Rauschendes Wasser, spritzende Gischt, grüne Felswände: Der Schluchtensteig führt euch auf rund 119 Kilometern durch die unberührten, romantischen und wilden Seiten des Naturparks Südschwarzwald. Es geht durch unergründliche Tobel, vorbei an tosenden Wasserfällen und durch dramatische Tallandschaften. Wutachschlucht, Haslachschlucht, Windbergwasserfall oder Wehratalschlucht sind nur einige der wasserreichen Highlights, die euren Weg kreuzen.

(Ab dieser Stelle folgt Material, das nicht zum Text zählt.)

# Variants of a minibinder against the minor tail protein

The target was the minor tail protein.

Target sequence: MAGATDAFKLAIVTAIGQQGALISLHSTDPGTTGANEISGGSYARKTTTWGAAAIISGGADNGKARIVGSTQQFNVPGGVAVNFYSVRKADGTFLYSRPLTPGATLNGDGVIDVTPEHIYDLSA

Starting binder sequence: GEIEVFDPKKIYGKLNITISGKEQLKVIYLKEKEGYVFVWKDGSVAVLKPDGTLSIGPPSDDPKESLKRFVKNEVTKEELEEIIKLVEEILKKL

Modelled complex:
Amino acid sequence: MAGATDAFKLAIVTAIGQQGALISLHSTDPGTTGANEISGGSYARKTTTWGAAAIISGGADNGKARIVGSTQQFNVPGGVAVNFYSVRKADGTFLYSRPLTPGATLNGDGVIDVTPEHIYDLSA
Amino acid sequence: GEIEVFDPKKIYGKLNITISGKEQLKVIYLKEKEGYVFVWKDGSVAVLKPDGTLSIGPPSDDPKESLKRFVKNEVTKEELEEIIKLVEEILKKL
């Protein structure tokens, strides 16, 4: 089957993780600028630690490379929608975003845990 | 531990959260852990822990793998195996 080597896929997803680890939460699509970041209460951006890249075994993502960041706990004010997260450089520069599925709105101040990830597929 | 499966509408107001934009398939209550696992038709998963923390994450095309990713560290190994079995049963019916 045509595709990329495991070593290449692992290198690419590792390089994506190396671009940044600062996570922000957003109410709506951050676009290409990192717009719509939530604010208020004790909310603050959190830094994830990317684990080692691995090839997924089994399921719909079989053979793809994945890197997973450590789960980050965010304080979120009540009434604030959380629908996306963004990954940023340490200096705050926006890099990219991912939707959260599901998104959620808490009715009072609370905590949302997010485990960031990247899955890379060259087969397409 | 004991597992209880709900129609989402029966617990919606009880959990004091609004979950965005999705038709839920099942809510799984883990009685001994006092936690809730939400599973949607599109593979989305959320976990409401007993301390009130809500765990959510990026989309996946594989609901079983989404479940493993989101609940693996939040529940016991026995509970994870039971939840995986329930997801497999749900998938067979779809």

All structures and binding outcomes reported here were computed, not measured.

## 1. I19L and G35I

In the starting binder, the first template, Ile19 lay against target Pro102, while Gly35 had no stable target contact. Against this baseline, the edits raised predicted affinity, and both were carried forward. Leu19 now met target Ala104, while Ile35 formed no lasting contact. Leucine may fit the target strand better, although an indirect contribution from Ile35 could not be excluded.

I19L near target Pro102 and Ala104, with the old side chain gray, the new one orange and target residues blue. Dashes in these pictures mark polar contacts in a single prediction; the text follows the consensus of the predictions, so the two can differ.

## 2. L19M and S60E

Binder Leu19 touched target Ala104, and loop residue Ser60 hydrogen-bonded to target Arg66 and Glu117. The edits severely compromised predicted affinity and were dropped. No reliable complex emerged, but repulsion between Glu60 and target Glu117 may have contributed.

Von April bis Oktober lädt der ausgezeichnete Fernwanderweg ein, auf seinen naturbelassenen Wegen herrliche Ausblicke zu genießen.


Mitbringen solltet ihr feste Wanderschuhe, eine Bekleidung nach dem Zwiebelprinzip sowie wasserundurchlässige Oberbekleidung. Die Höhenangst dürft ihr aber zu Hause lassen.

Der Schluchtensteig in sechs Etappen

In der historischen Altstadt Stühlingen, bewacht von dem Schloss Hohenlupfen, beginnt am Kronenplatz eure Wanderung. Volle Konzentration heißt es bereits auf der ersten Etappe, wenn es auf schmalen Pfaden steil bergauf zu dem Aussichtspunkt Wutachflühen geht. Über die Gipfelhütte des Buchbergs führt euch der Weg zu der Stadt Blumberg. Zur Stärkung erwartet euch hier ein deftiges Vesper und frisches Bauernbrot.

Die zweite Etappe führt von Blumberg bis zur Schattenmühle. Dort findet sich, anstatt der ehemaligen Wassermühle, ein Gasthof, der den müden Wanderern eine erholsame Unterkunft bietet. Dorthin kommt ihr aber erst, wenn ihr über Leitern und Treppen geklettert seid, die Schlucht des Schleifenbach durchwandert und die Wutachversickerung entdeckt habt.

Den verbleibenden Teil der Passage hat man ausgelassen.